START EXERCISE INPUTS

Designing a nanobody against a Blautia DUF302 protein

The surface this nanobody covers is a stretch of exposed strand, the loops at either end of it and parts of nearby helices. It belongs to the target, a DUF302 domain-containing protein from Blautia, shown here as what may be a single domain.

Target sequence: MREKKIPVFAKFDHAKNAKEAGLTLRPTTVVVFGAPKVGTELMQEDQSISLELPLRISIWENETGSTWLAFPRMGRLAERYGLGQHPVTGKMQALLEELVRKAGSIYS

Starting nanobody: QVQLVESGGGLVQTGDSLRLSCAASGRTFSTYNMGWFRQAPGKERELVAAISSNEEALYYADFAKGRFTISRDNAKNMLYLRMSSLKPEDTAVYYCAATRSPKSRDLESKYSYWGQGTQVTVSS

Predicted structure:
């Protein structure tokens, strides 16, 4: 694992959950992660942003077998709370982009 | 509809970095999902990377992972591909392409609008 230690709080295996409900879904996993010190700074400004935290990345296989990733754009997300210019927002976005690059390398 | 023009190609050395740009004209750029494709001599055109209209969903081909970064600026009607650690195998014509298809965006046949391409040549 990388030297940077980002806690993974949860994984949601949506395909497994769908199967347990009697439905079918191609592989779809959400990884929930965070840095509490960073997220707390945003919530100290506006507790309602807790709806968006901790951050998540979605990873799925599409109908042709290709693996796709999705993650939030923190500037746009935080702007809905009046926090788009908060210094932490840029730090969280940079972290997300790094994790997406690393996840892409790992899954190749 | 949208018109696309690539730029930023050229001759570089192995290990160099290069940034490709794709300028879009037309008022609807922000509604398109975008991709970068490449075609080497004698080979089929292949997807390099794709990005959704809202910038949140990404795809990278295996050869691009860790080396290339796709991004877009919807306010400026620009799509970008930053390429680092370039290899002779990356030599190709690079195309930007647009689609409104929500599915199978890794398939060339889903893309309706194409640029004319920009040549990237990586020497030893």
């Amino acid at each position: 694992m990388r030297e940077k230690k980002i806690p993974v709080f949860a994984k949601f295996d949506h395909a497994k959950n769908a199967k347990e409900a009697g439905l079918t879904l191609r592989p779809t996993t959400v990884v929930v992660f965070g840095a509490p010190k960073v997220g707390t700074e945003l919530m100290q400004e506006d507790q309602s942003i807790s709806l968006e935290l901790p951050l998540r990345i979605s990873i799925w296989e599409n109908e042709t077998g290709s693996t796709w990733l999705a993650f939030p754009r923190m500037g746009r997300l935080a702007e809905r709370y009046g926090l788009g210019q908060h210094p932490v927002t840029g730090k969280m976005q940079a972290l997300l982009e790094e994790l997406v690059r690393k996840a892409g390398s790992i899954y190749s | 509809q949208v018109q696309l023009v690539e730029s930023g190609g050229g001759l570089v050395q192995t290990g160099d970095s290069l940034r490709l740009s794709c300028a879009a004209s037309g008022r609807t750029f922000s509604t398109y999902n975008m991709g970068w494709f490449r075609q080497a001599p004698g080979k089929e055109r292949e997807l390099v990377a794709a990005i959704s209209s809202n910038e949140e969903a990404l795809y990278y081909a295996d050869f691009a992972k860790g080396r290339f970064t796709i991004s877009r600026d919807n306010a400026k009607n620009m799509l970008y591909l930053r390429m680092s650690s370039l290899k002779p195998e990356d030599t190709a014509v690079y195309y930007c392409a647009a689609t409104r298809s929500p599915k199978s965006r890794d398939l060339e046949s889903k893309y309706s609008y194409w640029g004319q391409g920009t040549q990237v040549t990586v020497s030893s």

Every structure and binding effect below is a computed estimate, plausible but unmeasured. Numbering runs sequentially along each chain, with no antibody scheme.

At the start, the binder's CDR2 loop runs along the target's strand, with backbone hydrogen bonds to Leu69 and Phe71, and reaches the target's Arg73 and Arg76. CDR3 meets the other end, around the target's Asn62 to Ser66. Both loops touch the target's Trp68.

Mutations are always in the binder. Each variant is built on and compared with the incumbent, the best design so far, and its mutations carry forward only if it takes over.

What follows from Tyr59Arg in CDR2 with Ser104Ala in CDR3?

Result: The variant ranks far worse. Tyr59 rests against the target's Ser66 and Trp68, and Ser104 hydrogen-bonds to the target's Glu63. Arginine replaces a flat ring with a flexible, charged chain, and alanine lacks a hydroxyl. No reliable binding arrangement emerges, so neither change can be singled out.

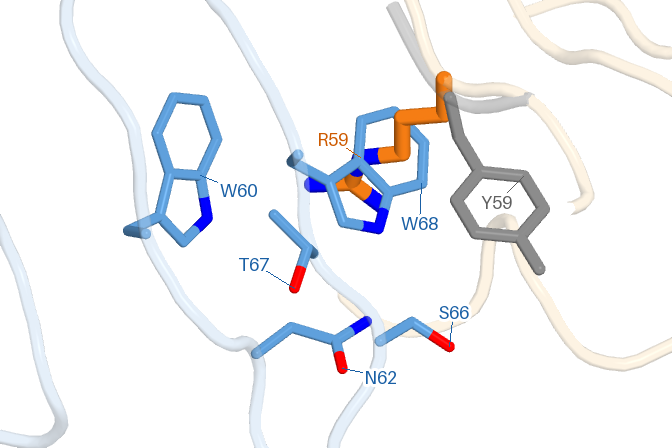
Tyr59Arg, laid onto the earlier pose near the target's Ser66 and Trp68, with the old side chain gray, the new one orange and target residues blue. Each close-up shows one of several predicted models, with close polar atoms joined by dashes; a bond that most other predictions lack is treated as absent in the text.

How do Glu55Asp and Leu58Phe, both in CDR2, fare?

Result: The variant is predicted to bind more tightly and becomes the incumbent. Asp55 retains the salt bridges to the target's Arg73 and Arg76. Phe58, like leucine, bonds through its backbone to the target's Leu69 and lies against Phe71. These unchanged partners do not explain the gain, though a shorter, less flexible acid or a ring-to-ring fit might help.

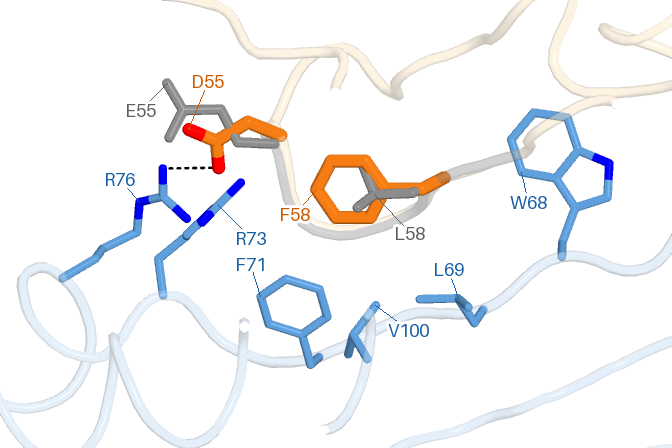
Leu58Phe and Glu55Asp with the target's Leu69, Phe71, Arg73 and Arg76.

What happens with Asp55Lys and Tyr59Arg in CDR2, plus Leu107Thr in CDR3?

END EXERCISE INPUTS

THE TASK -
When a line of the data holds the string "from", pick it out and copy it.

TASK OUTPUT -
The surface this nanobody covers is a stretch of exposed strand, the loops at either end of it and parts of nearby helices. It belongs to the target, a DUF302 domain-containing protein from Blautia, shown here as what may be a single domain.
What follows from Tyr59Arg in CDR2 with Ser104Ala in CDR3?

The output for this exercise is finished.